One of the world's bestselling thriller writers, Lee Child, author and creator of Jack Reacher, discovered that his first novel had been accepted by a London literary agent during a pub quiz at the Pheasant Inn in Casterton.

In 1994, Jim Grant was a television executive, recently made redundant from Granada Television in Manchester, when he decided, out of financial necessity, to become a thriller writer. He was living at 10 Abbotsgate, just off Mitchelgate, in Kirkby Lonsdale, at the time , and his daughter Ruth was a pupil at the Queen Elizabeth School.

He chose the name 'Lee Child' as a pseudonym because it was short and would slip alphabetically between Raymond Chandler and Agatha Christie on bookstore shelves.

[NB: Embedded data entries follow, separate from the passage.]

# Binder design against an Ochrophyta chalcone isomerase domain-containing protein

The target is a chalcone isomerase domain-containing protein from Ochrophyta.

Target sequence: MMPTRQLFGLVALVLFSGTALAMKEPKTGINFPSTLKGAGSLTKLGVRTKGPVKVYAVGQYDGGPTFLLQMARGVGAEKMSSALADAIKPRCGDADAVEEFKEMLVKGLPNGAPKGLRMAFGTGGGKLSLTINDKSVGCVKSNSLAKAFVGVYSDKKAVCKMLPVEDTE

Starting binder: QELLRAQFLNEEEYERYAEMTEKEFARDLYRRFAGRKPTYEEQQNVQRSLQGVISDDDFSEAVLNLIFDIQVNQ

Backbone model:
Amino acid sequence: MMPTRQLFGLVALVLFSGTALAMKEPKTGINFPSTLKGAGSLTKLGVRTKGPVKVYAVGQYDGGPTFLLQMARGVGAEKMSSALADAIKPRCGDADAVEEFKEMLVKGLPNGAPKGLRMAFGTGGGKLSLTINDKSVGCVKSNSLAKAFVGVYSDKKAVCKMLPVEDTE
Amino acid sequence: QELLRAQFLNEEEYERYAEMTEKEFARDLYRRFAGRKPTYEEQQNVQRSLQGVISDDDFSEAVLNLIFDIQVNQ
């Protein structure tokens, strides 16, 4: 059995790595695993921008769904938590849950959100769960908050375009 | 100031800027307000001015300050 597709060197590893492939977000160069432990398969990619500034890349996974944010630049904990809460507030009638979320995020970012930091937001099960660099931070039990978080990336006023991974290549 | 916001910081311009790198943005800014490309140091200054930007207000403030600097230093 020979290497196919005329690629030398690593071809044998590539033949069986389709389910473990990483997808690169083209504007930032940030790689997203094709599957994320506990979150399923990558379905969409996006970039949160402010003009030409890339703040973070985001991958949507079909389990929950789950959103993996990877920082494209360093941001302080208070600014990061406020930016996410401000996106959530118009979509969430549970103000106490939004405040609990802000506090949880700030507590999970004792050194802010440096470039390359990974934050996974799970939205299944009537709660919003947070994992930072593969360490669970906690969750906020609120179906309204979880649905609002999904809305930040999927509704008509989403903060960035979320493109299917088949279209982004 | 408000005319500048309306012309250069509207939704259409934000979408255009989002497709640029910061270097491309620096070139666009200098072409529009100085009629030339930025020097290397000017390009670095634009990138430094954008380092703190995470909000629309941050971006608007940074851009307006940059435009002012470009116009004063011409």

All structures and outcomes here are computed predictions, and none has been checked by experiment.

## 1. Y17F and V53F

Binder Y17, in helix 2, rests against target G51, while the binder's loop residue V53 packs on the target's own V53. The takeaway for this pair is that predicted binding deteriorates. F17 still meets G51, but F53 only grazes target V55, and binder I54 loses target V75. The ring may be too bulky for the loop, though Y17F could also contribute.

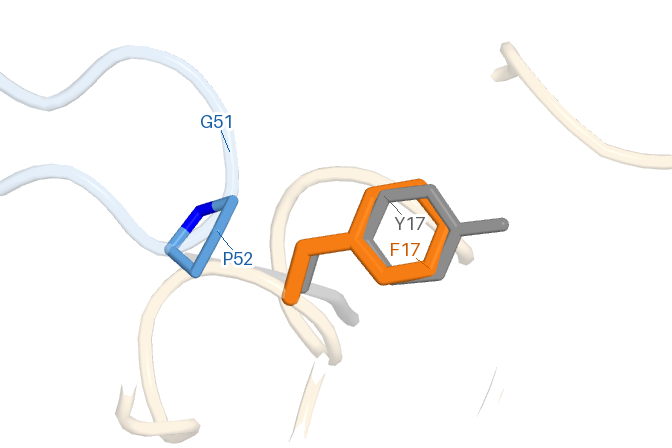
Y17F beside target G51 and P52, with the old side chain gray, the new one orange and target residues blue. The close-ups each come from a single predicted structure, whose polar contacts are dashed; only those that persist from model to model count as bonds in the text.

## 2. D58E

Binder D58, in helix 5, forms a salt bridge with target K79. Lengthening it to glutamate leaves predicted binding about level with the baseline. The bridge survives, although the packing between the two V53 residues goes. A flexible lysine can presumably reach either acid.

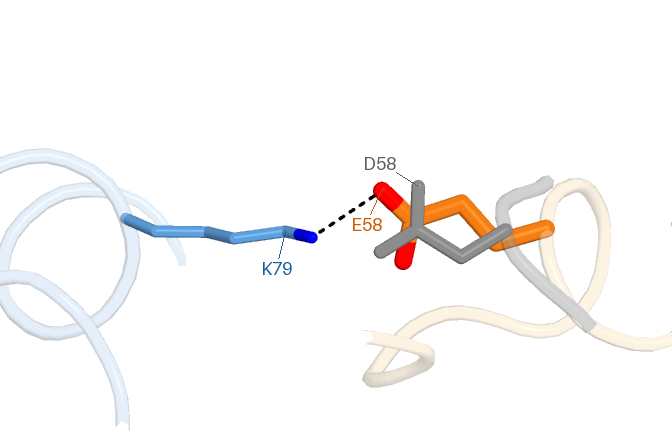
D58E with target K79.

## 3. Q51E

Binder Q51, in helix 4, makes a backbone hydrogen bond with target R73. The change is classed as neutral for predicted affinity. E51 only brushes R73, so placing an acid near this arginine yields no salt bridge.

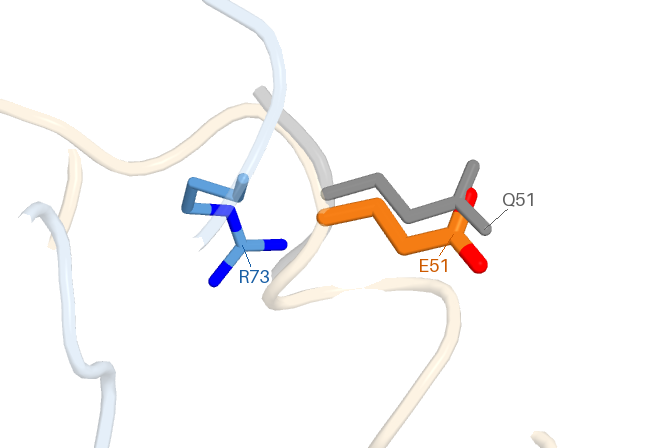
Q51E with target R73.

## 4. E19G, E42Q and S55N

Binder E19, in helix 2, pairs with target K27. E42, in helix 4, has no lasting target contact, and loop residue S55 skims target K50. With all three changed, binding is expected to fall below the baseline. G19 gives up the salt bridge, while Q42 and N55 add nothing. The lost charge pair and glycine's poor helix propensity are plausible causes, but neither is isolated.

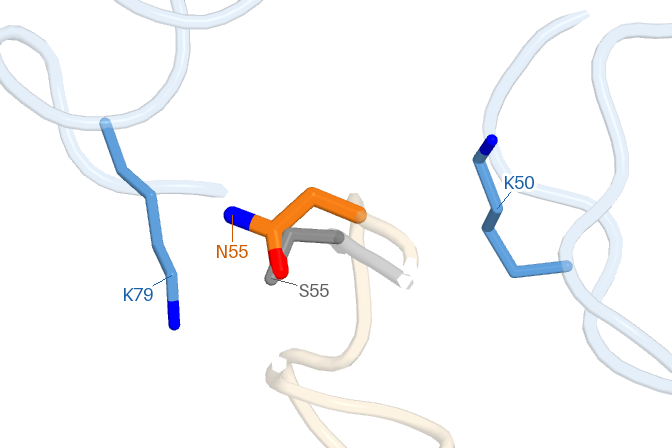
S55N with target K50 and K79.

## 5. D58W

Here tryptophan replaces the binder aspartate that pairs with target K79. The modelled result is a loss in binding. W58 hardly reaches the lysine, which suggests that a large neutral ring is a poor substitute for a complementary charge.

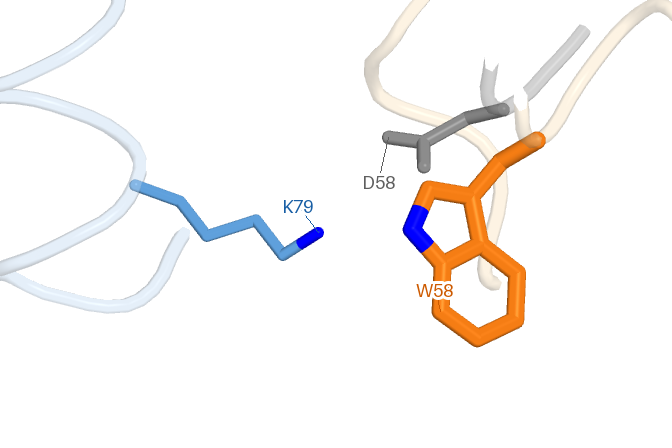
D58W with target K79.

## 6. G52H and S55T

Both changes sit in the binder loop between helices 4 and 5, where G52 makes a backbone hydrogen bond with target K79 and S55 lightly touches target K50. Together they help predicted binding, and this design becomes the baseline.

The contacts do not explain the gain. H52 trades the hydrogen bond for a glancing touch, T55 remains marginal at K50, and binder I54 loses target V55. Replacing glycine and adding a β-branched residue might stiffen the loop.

He began writing his first novel with a modern knight errant as his hero, but he did not have a name for his character. Grant came up with the name 'Reacher' on a shopping trip to Asda supermarket in Kendal.

Grant's favoured watering hole was the Snooty Fox in the centre of Kirkby Lonsdale. Once a week he, his American wife Jane and friends would form a team in the pub quiz at the Pheasant Inn at nearby Casterton. It was at the Pheasant that he received an enthusiastic phone call from a London literary agent on Thursday, 7 December 1995.